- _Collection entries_
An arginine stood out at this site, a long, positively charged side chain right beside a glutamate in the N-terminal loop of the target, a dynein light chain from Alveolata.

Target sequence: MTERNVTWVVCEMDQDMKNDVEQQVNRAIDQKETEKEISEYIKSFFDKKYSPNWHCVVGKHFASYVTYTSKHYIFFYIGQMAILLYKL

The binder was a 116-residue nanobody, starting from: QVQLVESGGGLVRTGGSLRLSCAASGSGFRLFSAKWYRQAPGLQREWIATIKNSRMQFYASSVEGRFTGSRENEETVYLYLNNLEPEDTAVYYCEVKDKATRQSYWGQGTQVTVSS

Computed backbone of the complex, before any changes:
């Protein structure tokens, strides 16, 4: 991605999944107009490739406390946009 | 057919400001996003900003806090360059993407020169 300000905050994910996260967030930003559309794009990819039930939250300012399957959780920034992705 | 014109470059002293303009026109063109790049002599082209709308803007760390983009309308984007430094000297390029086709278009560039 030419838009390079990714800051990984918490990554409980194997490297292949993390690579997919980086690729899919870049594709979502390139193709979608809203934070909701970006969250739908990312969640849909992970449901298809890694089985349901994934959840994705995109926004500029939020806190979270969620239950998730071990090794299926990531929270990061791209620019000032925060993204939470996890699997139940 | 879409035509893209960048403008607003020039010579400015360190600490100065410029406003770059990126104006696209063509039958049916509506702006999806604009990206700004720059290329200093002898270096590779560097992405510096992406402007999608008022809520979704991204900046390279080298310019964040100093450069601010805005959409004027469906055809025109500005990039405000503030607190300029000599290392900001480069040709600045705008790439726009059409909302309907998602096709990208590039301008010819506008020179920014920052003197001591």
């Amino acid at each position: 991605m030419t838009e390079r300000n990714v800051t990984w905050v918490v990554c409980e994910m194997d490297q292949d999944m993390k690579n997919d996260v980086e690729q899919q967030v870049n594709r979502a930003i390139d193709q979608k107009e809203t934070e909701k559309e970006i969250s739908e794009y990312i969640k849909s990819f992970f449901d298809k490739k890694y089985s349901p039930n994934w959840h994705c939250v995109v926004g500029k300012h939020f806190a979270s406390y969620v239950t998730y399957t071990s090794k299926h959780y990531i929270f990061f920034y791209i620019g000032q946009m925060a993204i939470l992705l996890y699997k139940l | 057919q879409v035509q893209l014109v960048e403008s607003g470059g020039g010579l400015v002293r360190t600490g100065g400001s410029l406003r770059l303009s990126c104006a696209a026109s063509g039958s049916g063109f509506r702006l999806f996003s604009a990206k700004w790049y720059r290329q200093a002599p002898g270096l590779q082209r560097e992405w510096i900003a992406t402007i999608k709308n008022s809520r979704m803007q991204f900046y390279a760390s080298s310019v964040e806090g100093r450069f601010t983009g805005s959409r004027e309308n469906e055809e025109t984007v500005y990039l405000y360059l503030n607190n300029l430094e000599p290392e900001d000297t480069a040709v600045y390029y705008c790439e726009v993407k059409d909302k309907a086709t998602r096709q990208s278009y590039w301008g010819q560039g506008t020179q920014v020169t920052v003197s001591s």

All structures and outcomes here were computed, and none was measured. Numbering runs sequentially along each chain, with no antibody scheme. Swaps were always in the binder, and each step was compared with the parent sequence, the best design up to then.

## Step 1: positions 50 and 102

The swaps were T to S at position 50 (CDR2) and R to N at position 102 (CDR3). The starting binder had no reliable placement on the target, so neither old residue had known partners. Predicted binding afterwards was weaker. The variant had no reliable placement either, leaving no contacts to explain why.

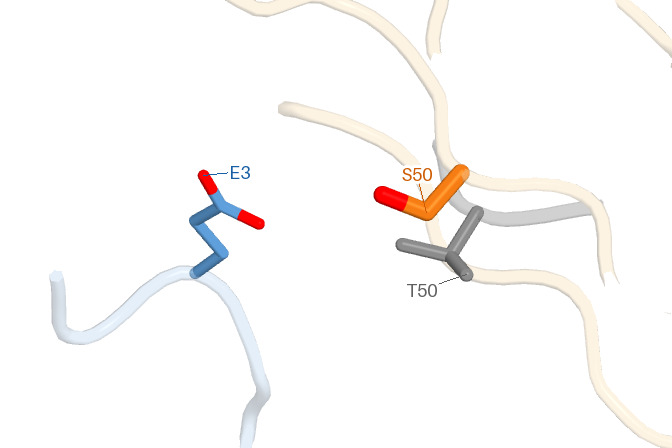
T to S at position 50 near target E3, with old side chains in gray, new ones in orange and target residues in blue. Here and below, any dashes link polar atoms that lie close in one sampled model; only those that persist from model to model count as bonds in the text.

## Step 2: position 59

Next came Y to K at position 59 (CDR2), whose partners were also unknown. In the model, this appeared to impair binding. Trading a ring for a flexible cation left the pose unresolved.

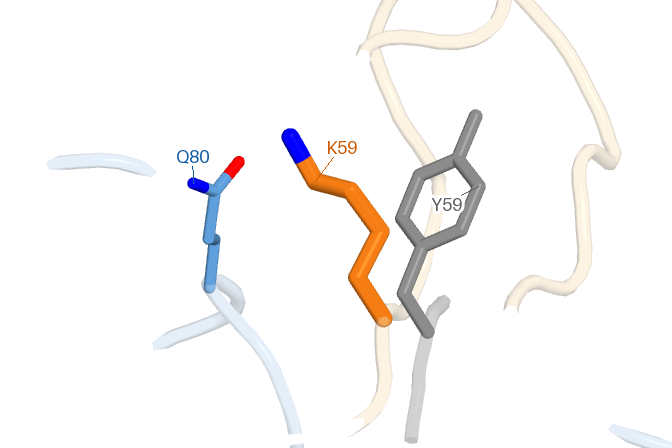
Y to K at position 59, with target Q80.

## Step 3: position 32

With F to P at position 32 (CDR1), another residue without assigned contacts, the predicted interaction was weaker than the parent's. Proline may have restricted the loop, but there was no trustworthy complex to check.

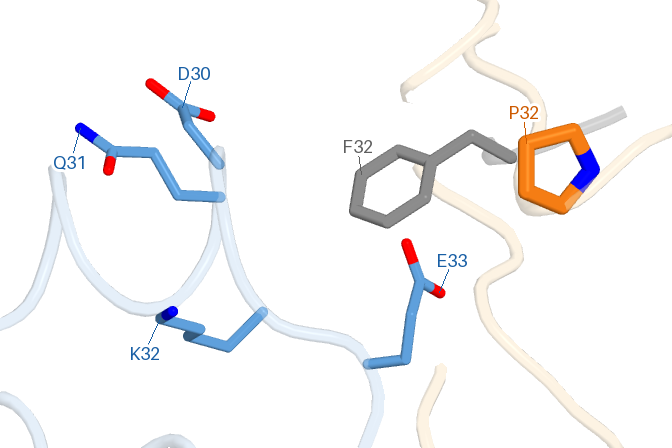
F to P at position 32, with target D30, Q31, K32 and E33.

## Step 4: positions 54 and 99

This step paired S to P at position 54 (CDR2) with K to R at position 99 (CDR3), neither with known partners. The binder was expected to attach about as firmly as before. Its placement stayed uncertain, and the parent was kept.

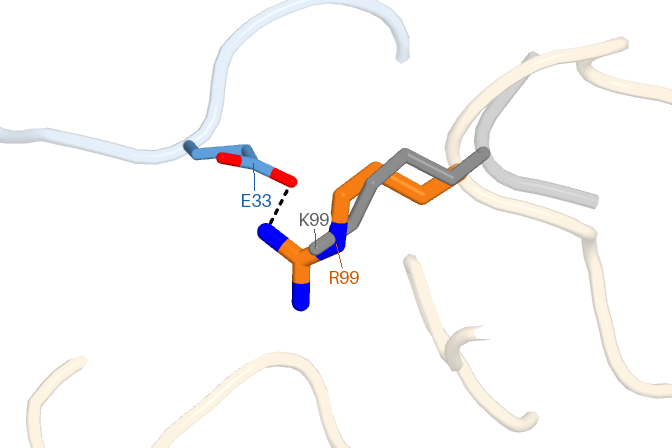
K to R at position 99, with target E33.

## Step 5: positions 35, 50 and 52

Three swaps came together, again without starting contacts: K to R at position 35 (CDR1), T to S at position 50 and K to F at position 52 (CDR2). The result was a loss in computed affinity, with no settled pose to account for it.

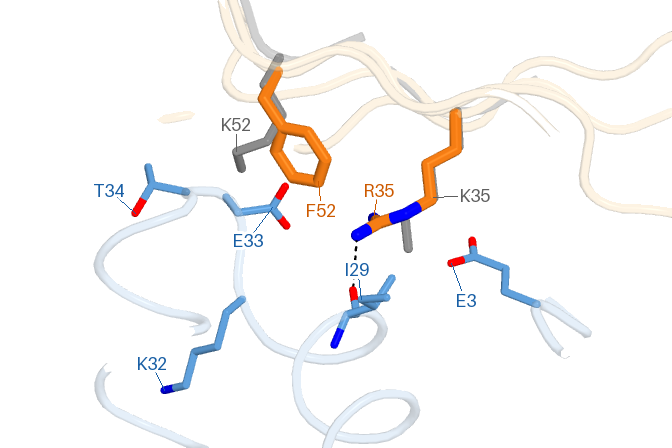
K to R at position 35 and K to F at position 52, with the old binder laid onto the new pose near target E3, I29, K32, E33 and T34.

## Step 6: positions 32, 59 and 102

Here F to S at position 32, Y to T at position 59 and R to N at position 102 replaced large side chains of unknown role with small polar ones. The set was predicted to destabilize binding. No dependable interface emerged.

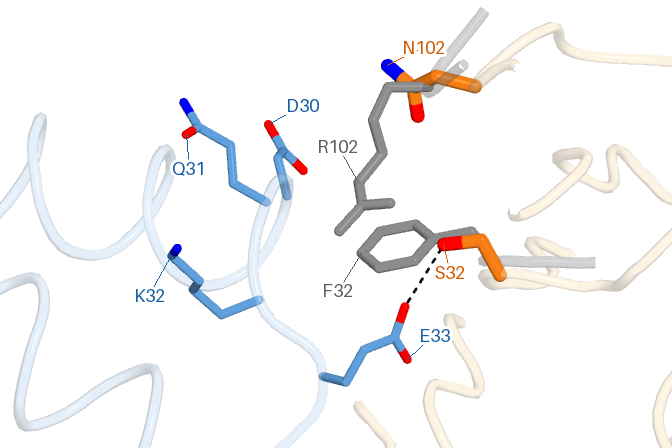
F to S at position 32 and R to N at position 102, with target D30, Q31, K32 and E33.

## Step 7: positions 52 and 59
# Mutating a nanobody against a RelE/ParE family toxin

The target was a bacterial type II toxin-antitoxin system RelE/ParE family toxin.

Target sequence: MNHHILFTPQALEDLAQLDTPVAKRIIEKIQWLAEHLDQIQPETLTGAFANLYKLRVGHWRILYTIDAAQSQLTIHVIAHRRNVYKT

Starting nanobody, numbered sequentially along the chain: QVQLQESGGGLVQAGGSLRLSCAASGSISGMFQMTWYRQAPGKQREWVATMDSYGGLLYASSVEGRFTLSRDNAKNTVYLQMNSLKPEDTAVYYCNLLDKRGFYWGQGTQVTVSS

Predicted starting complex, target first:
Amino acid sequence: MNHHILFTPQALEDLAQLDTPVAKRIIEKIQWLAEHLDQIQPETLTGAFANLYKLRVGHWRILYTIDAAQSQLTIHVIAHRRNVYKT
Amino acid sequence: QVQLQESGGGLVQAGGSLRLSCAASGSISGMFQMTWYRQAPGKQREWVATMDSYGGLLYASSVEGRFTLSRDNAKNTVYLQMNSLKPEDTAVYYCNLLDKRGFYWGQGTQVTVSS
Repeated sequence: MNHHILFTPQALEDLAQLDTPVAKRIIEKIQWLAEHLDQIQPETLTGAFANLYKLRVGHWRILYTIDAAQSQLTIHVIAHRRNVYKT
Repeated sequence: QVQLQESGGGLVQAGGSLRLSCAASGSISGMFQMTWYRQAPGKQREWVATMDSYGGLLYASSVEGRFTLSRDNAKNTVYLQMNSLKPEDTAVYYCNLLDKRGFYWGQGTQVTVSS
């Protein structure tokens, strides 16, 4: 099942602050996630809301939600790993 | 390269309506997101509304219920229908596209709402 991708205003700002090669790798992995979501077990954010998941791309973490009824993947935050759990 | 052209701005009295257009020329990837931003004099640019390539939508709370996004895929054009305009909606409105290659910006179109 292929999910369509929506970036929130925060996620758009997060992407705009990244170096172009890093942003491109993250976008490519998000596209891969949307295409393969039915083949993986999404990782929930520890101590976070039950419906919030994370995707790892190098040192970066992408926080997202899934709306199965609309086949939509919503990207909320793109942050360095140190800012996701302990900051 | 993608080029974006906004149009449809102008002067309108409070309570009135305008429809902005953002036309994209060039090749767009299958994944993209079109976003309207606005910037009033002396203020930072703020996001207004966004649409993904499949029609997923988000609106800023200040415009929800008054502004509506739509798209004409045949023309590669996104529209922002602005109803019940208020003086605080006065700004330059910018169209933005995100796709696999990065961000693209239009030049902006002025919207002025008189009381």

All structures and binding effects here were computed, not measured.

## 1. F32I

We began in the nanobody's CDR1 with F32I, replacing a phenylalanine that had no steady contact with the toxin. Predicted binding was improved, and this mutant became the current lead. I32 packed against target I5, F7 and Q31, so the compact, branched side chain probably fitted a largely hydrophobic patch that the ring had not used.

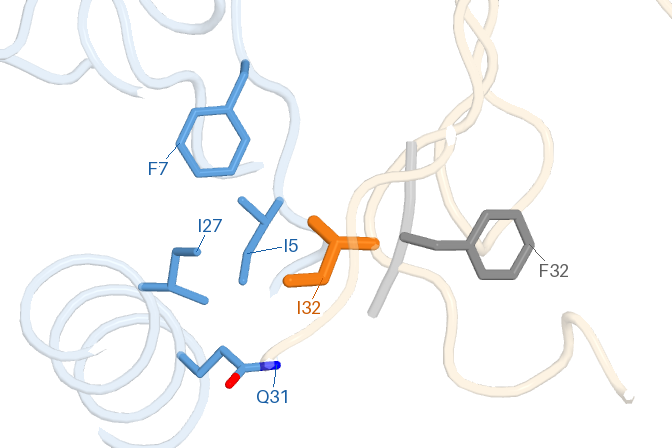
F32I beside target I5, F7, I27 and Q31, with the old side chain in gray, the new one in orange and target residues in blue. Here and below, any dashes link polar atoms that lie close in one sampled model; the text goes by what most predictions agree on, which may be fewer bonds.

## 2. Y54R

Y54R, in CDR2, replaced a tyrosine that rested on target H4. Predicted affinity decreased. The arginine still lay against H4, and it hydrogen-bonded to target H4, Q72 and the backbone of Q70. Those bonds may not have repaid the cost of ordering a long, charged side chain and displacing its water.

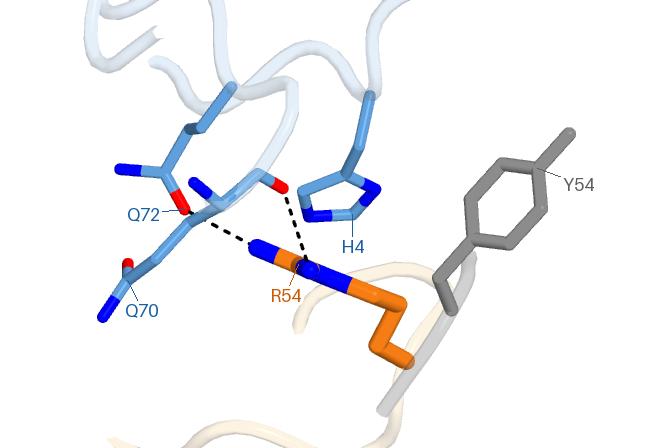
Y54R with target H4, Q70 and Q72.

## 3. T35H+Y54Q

- _WHAT NEEDS TO BE DONE_
Using the entries above, give the number of lines that carry the string "structures", without anything else.

- _SOLUTION_
2